SLC1A5 and SLC38A2 are significant contributors to glutamine uptake in human HCC cells. siRNA transfection was performed to target SLC1A5 (A–C), SLC38A2 (D–F), or in combination (G–I). Validation of siRNA targeting was performed by measuring relative mRNA levels of targets SLC1A5/ASCT2 (A), SLC38A2/SNAT2 (D), or both (G). Intracellular uptake of radiolabeled glutamine (gln), ³H-glutamine (20 nM), over one hour was measured after cell conditioning with no additional gln (0 mM), low gln (0.25 mM), high gln (4 mM), DMEMc (gln-rich, glucose-rich medium), and gamma-p-nitroanilide (GPNA) treatment in DMEMc [0.5 mM], for SLC1A5 inhibition (B), SLC38A2 inhibition (E), or dual inhibition (H). Glutamine-dependent cell viability was compared between non-targeting siRNA control-treated Huh7 and Hep3B cells and those subject to SLC1A5 (C), SLC38A2 (F), or combined (I) inhibition.
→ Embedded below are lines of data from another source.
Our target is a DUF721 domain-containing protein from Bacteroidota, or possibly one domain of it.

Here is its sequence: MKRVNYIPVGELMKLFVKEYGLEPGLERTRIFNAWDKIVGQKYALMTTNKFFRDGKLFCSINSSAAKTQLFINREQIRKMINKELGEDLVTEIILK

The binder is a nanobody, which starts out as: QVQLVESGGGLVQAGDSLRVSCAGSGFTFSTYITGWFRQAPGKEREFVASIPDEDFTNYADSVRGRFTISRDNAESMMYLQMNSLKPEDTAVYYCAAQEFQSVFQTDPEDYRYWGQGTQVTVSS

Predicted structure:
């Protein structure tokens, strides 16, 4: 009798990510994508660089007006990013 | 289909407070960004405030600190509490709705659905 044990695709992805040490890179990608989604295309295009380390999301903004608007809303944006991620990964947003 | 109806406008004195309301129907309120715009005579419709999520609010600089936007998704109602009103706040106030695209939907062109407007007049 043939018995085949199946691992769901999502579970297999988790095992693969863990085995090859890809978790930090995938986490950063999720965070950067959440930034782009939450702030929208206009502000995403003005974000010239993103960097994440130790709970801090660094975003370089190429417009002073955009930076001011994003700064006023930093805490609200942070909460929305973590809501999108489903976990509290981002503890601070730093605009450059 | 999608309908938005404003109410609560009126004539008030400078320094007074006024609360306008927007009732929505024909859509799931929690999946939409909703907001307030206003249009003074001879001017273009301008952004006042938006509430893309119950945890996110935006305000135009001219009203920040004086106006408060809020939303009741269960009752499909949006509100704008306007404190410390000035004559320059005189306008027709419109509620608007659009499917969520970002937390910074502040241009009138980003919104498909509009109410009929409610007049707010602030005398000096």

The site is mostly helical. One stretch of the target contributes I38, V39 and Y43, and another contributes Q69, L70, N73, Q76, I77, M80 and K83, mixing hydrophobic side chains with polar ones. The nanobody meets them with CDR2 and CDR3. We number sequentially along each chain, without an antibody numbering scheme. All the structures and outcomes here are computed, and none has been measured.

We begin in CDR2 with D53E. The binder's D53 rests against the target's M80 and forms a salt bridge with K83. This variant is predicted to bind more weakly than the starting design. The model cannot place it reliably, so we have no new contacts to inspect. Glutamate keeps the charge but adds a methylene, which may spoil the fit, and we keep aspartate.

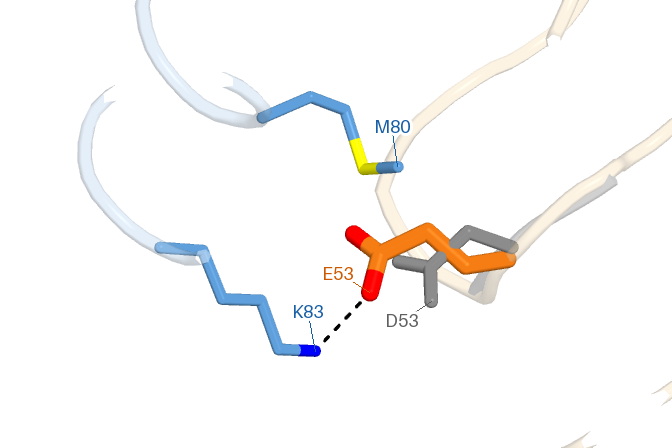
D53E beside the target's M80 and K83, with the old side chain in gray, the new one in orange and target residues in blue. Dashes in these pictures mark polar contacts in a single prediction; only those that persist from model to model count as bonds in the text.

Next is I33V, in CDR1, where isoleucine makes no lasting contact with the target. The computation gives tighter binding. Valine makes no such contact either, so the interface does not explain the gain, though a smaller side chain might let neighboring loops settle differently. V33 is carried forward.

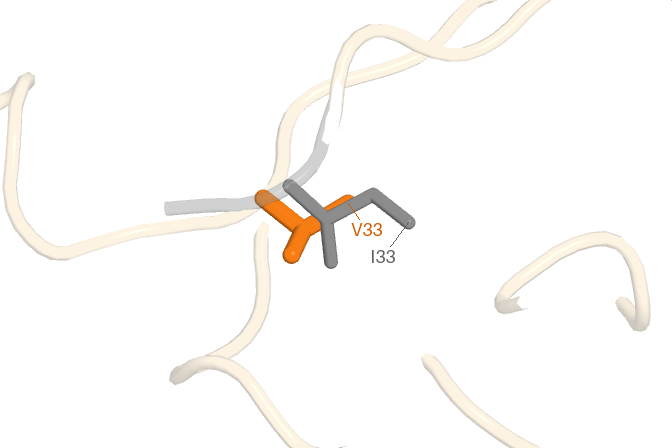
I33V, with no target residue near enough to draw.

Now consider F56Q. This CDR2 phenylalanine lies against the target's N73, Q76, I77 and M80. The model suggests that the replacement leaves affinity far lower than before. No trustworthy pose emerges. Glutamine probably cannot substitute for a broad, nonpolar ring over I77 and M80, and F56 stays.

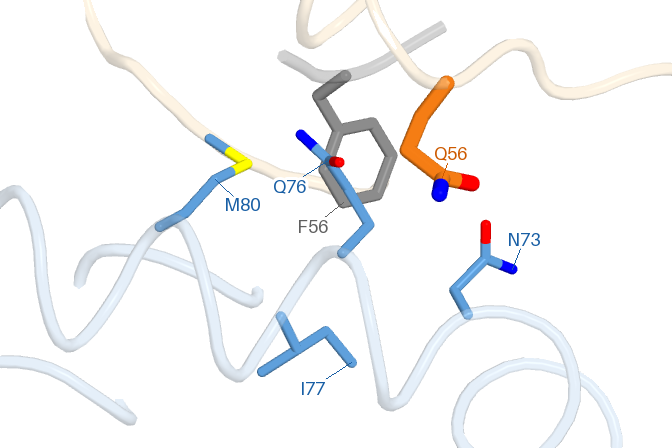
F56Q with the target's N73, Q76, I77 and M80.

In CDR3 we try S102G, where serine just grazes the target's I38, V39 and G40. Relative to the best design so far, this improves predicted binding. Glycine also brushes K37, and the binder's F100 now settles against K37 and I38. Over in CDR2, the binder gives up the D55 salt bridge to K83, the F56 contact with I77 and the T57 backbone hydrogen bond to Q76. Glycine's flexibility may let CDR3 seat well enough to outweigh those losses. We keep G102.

Intracellular uptake of radiolabeled glutamine (gln), ³H-glutamine (20 nM), over one hour was also measured under gamma-p-nitroanilide (GPNA) treatment [0.5 mM] compared to control (DMEMc) (J). Glutamine-dependent cell viability was assessed under GPNA treatment [0.5 mM] in Huh7 and Hep3B cells (K). AU: arbitrary units, CPM: counts per minute. All experiments were performed a minimum of n = 3 times, each in duplicate. *: p < 0.05, **: p < 0.01, ***: p < 0.001, ****: p < 0.0001.